■ **Entries provided**:
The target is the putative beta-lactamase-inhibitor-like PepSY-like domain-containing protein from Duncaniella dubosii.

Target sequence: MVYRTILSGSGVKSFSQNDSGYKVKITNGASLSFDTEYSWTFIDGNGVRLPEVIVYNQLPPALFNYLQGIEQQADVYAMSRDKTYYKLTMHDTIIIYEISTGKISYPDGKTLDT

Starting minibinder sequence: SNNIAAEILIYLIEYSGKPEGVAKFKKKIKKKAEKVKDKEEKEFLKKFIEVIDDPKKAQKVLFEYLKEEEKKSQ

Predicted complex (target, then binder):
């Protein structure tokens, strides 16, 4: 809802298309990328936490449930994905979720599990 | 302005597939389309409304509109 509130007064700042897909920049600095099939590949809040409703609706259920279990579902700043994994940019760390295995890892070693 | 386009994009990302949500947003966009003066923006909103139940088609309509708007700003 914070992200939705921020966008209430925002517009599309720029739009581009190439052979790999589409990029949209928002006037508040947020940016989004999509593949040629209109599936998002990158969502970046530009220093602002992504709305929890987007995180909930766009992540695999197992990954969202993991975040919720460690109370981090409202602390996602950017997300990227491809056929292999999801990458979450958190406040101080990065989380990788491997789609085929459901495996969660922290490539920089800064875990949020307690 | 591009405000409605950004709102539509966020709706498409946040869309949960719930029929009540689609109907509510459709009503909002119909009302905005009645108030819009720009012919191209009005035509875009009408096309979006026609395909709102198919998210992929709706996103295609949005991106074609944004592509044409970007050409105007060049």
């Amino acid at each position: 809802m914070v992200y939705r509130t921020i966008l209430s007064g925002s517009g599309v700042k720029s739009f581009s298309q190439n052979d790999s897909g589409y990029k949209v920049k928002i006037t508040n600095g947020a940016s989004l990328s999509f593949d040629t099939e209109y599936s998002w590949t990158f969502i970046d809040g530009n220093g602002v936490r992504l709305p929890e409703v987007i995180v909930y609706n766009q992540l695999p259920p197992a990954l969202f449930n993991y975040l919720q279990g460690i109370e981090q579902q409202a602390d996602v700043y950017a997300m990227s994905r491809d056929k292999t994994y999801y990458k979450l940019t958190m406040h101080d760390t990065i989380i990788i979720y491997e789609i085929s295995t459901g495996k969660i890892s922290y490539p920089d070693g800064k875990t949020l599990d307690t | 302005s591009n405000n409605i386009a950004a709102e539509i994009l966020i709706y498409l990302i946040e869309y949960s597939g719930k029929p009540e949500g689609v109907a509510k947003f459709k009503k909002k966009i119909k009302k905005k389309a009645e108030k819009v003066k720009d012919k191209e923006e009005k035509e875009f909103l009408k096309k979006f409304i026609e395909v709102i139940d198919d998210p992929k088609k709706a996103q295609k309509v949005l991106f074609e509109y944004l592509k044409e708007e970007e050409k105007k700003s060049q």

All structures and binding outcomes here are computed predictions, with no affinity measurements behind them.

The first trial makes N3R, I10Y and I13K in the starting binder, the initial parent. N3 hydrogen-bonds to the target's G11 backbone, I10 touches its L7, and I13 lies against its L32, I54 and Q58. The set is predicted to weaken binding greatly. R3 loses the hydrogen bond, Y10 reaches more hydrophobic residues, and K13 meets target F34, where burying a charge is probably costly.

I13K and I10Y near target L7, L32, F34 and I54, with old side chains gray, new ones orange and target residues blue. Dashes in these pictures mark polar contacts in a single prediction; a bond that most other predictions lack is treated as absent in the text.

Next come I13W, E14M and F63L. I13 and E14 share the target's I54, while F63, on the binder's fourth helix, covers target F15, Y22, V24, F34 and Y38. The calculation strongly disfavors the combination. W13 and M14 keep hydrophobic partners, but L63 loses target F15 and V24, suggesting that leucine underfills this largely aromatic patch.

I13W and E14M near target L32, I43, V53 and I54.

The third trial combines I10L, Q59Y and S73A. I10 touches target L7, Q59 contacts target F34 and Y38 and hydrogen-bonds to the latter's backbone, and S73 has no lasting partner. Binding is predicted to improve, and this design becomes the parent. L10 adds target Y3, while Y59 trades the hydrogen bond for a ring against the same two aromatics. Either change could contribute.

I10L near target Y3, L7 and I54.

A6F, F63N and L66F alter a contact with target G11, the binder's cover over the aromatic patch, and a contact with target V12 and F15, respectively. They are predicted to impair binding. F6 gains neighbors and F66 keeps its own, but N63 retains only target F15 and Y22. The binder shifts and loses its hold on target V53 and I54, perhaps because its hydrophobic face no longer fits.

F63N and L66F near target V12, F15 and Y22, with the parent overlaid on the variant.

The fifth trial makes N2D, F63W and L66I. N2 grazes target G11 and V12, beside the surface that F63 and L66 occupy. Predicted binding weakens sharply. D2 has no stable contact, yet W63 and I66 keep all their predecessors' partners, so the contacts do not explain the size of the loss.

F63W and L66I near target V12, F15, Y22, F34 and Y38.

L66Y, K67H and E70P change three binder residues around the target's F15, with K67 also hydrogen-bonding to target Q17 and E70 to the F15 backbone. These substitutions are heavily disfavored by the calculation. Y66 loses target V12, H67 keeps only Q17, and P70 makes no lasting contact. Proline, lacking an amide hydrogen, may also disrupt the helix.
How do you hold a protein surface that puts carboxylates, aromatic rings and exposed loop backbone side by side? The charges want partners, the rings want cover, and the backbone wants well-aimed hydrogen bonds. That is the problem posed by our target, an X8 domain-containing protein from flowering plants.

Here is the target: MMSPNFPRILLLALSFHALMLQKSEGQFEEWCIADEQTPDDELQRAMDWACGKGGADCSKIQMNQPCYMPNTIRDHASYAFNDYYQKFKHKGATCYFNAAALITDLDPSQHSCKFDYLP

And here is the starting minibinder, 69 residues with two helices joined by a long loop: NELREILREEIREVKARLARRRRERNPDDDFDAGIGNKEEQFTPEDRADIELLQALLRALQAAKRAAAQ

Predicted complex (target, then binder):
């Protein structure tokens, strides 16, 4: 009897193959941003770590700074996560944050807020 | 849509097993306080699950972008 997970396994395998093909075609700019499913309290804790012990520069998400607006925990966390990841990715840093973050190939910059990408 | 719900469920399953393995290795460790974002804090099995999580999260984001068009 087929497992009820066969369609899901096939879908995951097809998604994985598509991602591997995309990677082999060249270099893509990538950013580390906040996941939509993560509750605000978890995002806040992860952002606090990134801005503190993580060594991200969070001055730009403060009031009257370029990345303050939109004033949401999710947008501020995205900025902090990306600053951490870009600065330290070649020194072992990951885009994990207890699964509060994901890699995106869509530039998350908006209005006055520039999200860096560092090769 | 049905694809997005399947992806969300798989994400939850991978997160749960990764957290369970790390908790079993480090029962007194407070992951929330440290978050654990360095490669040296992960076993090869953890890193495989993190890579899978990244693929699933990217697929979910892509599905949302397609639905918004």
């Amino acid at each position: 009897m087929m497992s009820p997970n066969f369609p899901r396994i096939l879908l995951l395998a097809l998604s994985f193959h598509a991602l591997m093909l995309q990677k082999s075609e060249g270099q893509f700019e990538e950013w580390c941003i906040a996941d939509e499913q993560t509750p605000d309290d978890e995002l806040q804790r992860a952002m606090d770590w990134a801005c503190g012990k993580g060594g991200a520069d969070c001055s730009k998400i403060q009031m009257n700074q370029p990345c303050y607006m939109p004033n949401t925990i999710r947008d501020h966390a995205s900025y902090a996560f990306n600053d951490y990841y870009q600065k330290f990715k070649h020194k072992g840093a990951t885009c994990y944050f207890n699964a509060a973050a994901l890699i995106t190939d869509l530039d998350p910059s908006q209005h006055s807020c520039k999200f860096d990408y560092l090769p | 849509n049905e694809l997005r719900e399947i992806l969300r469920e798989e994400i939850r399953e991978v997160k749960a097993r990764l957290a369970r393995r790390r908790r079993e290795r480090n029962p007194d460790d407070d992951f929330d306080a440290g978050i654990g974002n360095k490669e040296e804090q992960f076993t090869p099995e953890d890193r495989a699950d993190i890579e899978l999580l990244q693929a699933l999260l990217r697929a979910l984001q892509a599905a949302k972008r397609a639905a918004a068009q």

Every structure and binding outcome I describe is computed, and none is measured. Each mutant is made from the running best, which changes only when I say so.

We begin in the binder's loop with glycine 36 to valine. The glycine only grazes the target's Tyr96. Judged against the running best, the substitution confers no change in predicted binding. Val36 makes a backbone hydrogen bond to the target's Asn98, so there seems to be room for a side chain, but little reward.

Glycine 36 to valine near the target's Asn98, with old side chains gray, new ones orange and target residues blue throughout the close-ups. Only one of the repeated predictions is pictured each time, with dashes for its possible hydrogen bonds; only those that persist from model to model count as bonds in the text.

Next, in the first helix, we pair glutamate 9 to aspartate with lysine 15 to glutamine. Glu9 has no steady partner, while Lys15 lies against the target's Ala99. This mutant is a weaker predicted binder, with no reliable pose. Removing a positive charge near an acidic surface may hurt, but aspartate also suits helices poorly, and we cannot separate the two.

■ **Problem requirements**: Please give an exact restatement of only the lines from the beginning of the material above to the line with "16, 4: 809802298309990328936490449930994905979720599990", inclusive.

■ **Output below**:
The target is the putative beta-lactamase-inhibitor-like PepSY-like domain-containing protein from Duncaniella dubosii.

Target sequence: MVYRTILSGSGVKSFSQNDSGYKVKITNGASLSFDTEYSWTFIDGNGVRLPEVIVYNQLPPALFNYLQGIEQQADVYAMSRDKTYYKLTMHDTIIIYEISTGKISYPDGKTLDT

Starting minibinder sequence: SNNIAAEILIYLIEYSGKPEGVAKFKKKIKKKAEKVKDKEEKEFLKKFIEVIDDPKKAQKVLFEYLKEEEKKSQ

Predicted complex (target, then binder):
């Protein structure tokens, strides 16, 4: 809802298309990328936490449930994905979720599990 | 302005597939389309409304509109 509130007064700042897909920049600095099939590949809040409703609706259920279990579902700043994994940019760390295995890892070693 | 386009994009990302949500947003966009003066923006909103139940088609309509708007700003 914070992200939705921020966008209430925002517009599309720029739009581009190439052979790999589409990029949209928002006037508040947020940016989004999509593949040629209109599936998002990158969502970046530009220093602002992504709305929890987007995180909930766009992540695999197992990954969202993991975040919720460690109370981090409202602390996602950017997300990227491809056929292999999801990458979450958190406040101080990065989380990788491997789609085929459901495996969660922290490539920089800064875990949020307690 | 591009405000409605950004709102539509966020709706498409946040869309949960719930029929009540689609109907509510459709009503909002119909009302905005009645108030819009720009012919191209009005035509875009009408096309979006026609395909709102198919998210992929709706996103295609949005991106074609944004592509044409970007050409105007060049």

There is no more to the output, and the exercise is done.